Material provided

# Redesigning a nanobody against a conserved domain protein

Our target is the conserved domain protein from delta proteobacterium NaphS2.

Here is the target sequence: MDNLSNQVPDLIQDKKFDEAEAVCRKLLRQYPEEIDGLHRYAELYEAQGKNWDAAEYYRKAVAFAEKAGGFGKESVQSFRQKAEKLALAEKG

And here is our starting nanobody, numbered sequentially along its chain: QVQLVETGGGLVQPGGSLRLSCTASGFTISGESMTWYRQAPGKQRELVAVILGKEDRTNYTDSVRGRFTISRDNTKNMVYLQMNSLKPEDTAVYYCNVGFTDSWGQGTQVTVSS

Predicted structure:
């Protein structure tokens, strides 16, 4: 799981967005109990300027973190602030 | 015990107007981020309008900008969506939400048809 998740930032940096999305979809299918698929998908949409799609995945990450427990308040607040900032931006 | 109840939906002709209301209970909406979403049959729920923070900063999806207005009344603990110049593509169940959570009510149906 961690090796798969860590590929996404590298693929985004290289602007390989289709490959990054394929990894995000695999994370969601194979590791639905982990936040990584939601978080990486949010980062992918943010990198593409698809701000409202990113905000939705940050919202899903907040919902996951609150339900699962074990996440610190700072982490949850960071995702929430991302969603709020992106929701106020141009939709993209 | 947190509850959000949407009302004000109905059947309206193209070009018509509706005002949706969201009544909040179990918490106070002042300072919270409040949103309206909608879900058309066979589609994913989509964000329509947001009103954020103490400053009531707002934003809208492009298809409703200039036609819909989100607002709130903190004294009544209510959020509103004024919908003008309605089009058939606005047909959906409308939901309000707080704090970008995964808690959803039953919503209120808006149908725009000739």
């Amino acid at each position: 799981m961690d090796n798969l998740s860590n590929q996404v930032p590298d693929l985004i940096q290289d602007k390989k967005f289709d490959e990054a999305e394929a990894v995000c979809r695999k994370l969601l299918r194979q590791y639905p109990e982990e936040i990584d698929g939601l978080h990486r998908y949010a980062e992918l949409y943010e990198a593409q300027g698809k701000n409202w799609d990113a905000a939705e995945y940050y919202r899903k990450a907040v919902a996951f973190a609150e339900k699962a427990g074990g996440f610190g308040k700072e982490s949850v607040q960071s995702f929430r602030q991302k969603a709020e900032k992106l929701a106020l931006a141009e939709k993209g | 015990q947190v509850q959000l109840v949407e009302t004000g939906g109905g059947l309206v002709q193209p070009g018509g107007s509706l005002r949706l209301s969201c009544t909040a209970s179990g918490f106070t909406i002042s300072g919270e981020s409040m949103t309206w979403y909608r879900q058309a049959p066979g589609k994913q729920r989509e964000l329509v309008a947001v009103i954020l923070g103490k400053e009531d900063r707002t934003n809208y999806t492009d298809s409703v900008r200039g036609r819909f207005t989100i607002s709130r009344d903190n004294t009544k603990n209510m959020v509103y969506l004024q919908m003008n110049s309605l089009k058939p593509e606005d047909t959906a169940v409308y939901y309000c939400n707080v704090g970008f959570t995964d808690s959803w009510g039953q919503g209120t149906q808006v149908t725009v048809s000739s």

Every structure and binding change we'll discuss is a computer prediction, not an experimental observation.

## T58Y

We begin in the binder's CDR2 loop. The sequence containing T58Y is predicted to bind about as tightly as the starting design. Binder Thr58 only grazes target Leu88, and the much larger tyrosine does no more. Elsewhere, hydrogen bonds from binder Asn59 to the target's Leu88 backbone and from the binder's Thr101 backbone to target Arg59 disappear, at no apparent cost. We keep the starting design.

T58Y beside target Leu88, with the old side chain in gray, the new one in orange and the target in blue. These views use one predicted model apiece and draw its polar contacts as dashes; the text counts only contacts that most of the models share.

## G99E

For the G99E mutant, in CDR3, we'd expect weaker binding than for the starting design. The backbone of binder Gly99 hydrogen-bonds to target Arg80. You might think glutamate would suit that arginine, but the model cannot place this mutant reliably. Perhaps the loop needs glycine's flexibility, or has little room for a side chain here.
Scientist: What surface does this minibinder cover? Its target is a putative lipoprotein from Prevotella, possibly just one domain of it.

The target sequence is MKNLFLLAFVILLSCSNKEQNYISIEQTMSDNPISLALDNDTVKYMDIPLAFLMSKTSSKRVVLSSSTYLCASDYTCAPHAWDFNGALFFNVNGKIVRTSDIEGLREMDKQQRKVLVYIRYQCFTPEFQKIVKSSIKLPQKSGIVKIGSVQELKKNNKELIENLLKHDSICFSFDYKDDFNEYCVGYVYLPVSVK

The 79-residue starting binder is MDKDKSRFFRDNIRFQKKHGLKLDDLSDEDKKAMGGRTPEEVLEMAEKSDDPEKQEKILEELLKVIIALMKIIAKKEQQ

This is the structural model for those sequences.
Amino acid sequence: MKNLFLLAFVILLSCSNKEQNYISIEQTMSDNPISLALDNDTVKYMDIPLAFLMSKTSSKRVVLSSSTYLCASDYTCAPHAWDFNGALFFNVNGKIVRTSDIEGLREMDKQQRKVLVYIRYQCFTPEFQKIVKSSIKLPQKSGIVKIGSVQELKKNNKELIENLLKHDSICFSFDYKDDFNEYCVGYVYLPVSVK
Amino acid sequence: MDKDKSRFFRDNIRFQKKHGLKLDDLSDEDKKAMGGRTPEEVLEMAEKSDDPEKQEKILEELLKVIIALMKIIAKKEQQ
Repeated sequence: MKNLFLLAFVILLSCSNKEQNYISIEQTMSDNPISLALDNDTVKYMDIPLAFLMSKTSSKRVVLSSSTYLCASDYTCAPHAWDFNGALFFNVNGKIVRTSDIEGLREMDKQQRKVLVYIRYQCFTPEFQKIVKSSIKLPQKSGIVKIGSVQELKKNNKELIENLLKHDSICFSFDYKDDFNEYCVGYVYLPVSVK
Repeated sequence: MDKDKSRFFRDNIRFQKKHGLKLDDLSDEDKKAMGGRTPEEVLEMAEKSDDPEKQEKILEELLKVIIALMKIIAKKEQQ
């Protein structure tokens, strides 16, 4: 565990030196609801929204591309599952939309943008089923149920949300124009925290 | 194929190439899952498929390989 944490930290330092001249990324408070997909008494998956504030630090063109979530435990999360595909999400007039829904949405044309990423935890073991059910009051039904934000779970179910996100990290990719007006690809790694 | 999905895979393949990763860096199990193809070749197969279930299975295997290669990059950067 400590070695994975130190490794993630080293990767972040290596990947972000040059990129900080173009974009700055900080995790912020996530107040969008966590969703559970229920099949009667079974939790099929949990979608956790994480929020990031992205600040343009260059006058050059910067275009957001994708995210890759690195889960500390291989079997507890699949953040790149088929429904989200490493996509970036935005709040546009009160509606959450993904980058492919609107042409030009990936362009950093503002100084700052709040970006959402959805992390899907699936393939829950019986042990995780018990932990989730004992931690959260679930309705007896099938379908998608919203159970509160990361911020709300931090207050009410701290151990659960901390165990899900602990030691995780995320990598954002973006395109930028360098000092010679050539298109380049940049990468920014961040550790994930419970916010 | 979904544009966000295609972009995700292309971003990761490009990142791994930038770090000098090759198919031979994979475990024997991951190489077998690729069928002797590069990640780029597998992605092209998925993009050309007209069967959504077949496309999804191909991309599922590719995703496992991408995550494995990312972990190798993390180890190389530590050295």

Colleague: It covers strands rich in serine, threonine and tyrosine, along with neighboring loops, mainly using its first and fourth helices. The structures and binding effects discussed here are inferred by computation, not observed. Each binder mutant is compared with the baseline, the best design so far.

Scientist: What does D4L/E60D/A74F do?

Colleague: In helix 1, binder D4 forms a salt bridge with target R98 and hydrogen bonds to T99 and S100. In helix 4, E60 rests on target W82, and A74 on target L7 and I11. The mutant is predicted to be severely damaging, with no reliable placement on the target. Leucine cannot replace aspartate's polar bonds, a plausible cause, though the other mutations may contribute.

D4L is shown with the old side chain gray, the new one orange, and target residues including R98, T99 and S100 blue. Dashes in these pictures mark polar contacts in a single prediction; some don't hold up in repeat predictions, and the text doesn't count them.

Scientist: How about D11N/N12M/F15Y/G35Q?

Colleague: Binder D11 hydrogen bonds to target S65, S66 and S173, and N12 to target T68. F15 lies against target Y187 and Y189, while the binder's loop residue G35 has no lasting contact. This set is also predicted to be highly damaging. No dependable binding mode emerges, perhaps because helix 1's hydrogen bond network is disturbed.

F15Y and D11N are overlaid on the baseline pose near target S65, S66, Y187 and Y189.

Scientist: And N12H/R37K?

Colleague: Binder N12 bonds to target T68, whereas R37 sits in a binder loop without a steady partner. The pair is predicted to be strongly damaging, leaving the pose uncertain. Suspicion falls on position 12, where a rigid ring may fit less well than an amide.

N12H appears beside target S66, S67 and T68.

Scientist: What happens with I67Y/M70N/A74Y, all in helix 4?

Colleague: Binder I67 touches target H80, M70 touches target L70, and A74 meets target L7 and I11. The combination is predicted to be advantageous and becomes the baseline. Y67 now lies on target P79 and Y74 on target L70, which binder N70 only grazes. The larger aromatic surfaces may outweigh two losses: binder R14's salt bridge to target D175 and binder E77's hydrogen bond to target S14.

The task
Considering only the data above, return the lines in which "that" occurs.

Written solution
T58Y beside target Leu88, with the old side chain in gray, the new one in orange and the target in blue. These views use one predicted model apiece and draw its polar contacts as dashes; the text counts only contacts that most of the models share.
For the G99E mutant, in CDR3, we'd expect weaker binding than for the starting design. The backbone of binder Gly99 hydrogen-bonds to target Arg80. You might think glutamate would suit that arginine, but the model cannot place this mutant reliably. Perhaps the loop needs glycine's flexibility, or has little room for a side chain here.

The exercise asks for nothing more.